Afin de garantir une mise en service dans des délais raisonnables, une des stratégies possibles est d’ouvrir progressivement la zone de couverture, ou de définir des stations fixes où les usagers pourront être pris en charge ou déposés.

 

Faire un bilan d’expérimentations, rectifier le tir et généraliser

 

Selon la région parisienne, les premiers retours des expérimentations en cours affichent un taux de satisfaction voyageurs de 97%. Un bon présage pour la généralisation du service donc.

 

En synthèse, quel avenir pour les robotaxis ?

Dans son rapport de Mai 2019, l’Institut d’Aménagement et d’Urbanisme de la région Ile de France annonce que, depuis 2015, 70 expérimentations sur le territoire français ont permis de parcourir environ 300.000 kilomètres de tests.  En comparaison, l’entreprise Waymo, filiale d’Alphabet Inc., a déjà parcouru plus de 16 millions de kilomètres à elle seule ! Pourtant, fin 2018, IDFM et la région Ile de France avait déjà annoncé dégager un budget de 100 millions d’euros afin de faire de l’Ile de France la 1ère région mondiale du véhicule autonome au monde, avec un premier jalon assumé : être prêt pour les JO 2024. Dans cette enveloppe budgétaire, 5,5 millions d’euros ont déjà été votés et attribués à l’aménagement des autoroutes et des grands axes franciliens, afin de permettre l’expérimentation de véhicules autonomes cette année sur l'A1 entre Paris et Roissy, l'A6 entre Paris et Orly, l'A4 pour la desserte de Marne-la-Vallée, l'A13 jusqu’à Saint-Quentin-en-Yvelines, l'A86 entre l’A1 et La Défense, l'A12 et la RN12.

En plus de ces investissements de la région, l’Etat a annoncé, en Avril 2019, avoir retenu deux consortiums chargés de mener 16 expérimentations, pour un montant d’aide de 42 millions d’euros.

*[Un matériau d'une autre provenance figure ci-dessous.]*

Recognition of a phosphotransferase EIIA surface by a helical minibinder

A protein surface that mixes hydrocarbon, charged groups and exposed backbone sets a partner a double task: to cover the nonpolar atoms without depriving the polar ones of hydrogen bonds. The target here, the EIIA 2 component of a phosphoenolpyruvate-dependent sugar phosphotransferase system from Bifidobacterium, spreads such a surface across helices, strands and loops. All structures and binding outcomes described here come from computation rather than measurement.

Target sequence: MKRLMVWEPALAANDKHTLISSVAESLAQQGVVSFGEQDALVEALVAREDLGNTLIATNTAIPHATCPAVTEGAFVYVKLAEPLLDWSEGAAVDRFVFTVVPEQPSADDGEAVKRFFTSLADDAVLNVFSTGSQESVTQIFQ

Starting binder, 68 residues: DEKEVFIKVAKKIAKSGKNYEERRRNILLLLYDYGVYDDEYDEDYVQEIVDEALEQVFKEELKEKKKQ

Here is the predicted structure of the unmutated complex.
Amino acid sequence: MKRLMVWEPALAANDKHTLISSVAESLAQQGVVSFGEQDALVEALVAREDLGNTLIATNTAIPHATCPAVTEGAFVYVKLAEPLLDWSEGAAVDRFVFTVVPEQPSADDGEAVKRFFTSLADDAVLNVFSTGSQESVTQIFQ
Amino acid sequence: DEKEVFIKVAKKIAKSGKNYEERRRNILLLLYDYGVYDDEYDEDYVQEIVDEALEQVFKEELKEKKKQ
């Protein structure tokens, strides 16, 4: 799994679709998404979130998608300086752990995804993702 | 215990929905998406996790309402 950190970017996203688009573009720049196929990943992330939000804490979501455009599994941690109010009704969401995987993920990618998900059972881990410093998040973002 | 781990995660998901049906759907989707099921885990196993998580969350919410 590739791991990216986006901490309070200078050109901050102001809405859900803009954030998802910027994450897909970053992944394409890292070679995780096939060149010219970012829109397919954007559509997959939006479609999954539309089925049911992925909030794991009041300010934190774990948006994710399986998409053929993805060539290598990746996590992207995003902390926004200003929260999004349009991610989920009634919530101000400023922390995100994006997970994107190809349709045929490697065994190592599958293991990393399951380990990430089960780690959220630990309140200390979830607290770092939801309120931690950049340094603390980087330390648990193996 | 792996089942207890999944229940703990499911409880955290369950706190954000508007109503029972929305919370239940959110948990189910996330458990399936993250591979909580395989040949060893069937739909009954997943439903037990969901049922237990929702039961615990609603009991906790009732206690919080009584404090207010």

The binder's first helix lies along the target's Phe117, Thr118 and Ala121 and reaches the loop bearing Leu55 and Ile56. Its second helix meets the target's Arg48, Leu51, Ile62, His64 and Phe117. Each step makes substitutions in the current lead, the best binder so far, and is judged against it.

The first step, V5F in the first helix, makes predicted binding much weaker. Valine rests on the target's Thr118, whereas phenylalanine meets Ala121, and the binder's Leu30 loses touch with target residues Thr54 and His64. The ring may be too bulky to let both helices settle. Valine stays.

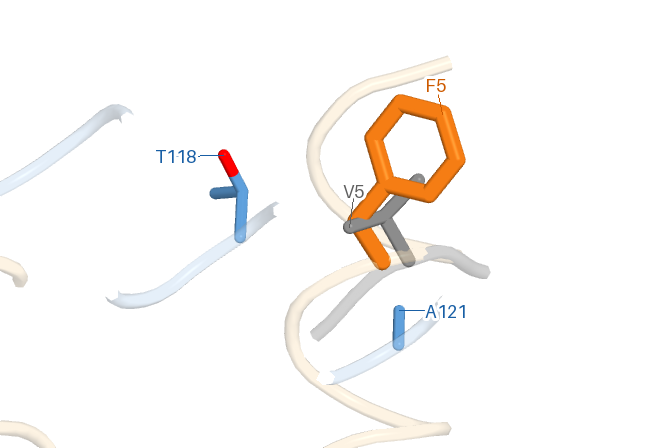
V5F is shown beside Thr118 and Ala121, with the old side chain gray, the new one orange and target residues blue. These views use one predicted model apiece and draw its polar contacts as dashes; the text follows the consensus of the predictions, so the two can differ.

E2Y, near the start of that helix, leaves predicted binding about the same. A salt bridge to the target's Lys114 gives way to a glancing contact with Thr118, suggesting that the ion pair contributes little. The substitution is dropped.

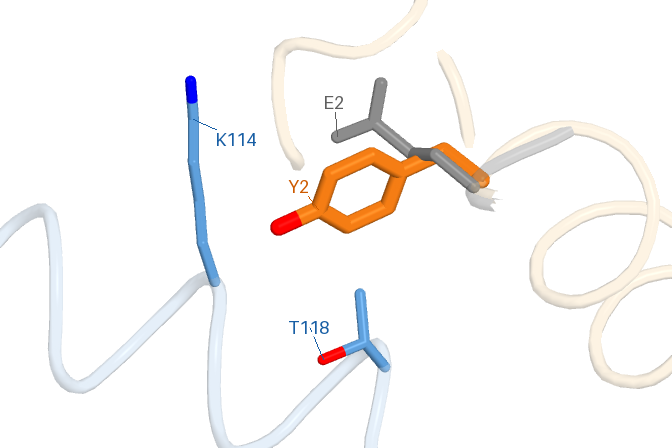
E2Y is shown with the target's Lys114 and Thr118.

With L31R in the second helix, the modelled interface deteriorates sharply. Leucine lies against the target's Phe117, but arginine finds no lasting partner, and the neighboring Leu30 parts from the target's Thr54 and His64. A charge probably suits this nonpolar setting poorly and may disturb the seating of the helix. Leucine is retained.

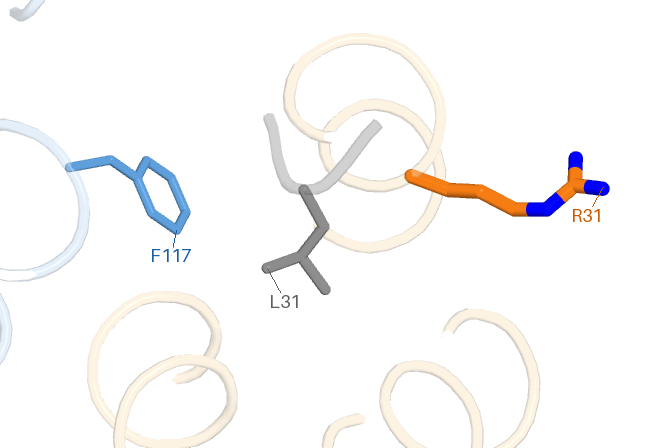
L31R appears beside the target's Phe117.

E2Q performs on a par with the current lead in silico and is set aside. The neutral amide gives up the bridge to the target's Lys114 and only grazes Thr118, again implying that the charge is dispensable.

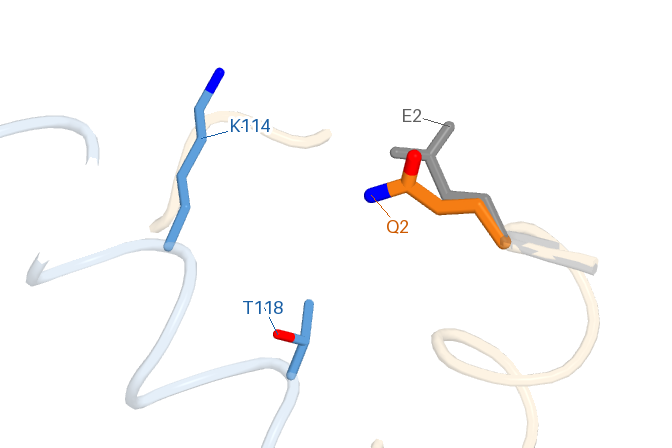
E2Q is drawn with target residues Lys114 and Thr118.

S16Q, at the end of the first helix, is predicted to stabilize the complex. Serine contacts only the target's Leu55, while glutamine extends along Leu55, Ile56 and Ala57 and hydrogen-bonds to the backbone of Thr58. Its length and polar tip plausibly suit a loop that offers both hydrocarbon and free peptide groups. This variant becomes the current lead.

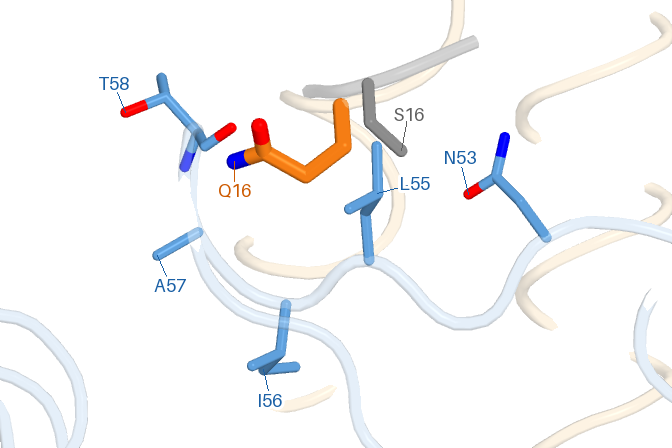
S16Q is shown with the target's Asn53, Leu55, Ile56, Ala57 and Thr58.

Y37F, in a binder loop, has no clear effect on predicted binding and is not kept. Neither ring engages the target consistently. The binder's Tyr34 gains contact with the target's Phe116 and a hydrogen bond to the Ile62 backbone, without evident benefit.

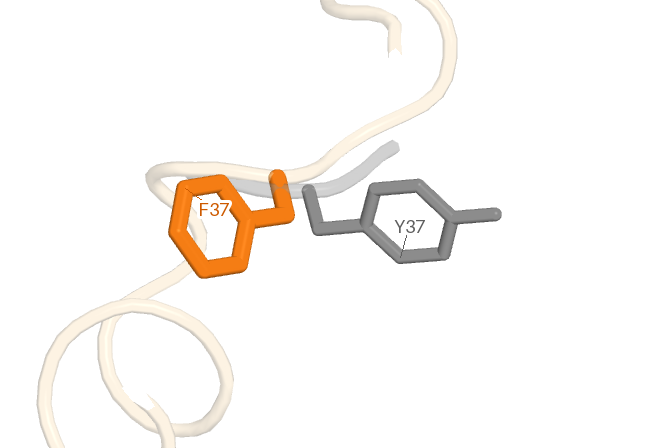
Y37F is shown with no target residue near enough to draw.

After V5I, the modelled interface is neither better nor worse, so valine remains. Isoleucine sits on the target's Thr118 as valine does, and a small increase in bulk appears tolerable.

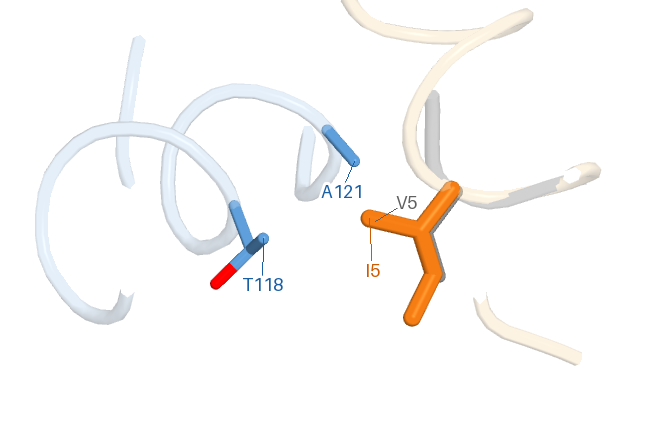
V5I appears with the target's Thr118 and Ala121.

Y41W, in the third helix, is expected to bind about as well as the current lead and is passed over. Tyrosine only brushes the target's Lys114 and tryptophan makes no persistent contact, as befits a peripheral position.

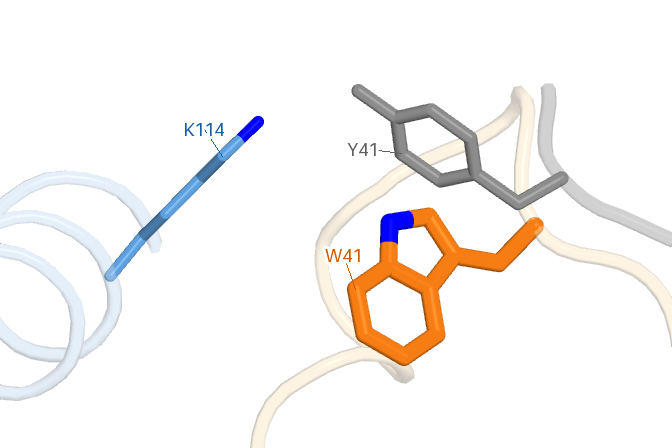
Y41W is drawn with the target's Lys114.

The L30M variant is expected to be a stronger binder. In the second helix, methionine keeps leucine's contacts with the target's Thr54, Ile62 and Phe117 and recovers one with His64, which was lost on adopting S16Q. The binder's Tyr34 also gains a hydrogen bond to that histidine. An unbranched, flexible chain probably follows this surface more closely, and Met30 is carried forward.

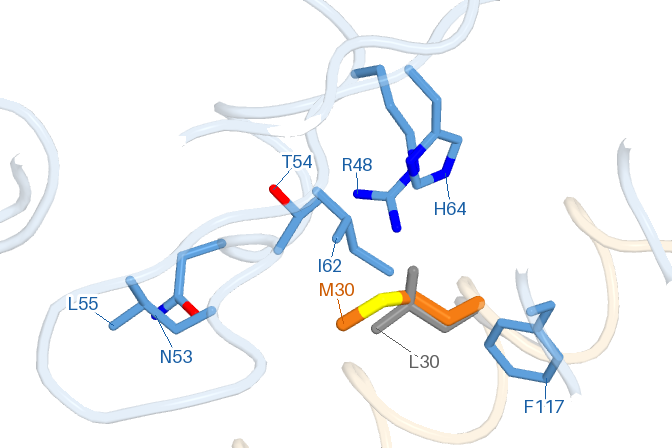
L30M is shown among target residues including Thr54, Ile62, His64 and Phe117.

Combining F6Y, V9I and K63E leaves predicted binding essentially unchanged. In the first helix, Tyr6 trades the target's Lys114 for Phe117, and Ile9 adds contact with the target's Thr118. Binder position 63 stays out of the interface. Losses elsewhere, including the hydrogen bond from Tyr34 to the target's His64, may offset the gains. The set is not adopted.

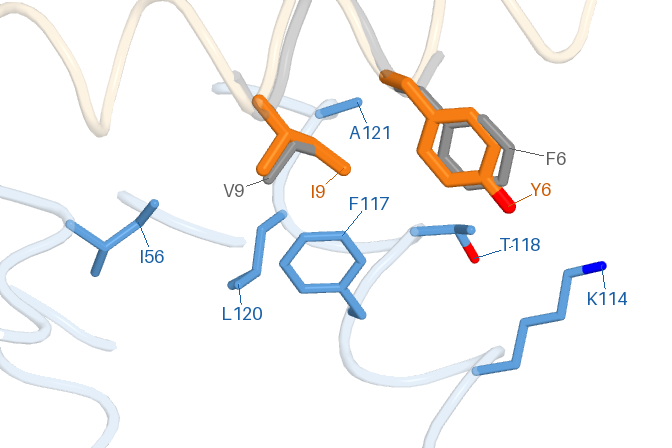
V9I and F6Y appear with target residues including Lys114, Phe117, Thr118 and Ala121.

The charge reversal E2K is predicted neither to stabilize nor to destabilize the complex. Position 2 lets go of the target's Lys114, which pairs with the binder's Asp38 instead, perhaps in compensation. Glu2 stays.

Au niveau industriel, le groupe Renault-Nissan a annoncé, en Juin 2019, la signature d’un accord avec Waymo afin de partager leurs savoir-faire respectifs. L’objectif affiché est d’accélérer l’obtention d’un « permis » pour autoriser ces véhicules de demain à circuler.

 

Ces initiatives permettent et ces orientations politiques garantissent un avenir dynamique pour les voitures autonomes et les services de robotaxis d’ici les 5 prochaines années. Pour autant, en plus de l’aspect technique, les futurs opérateurs de robotaxis devront suivre de près l’acceptabilité sociale de tels services.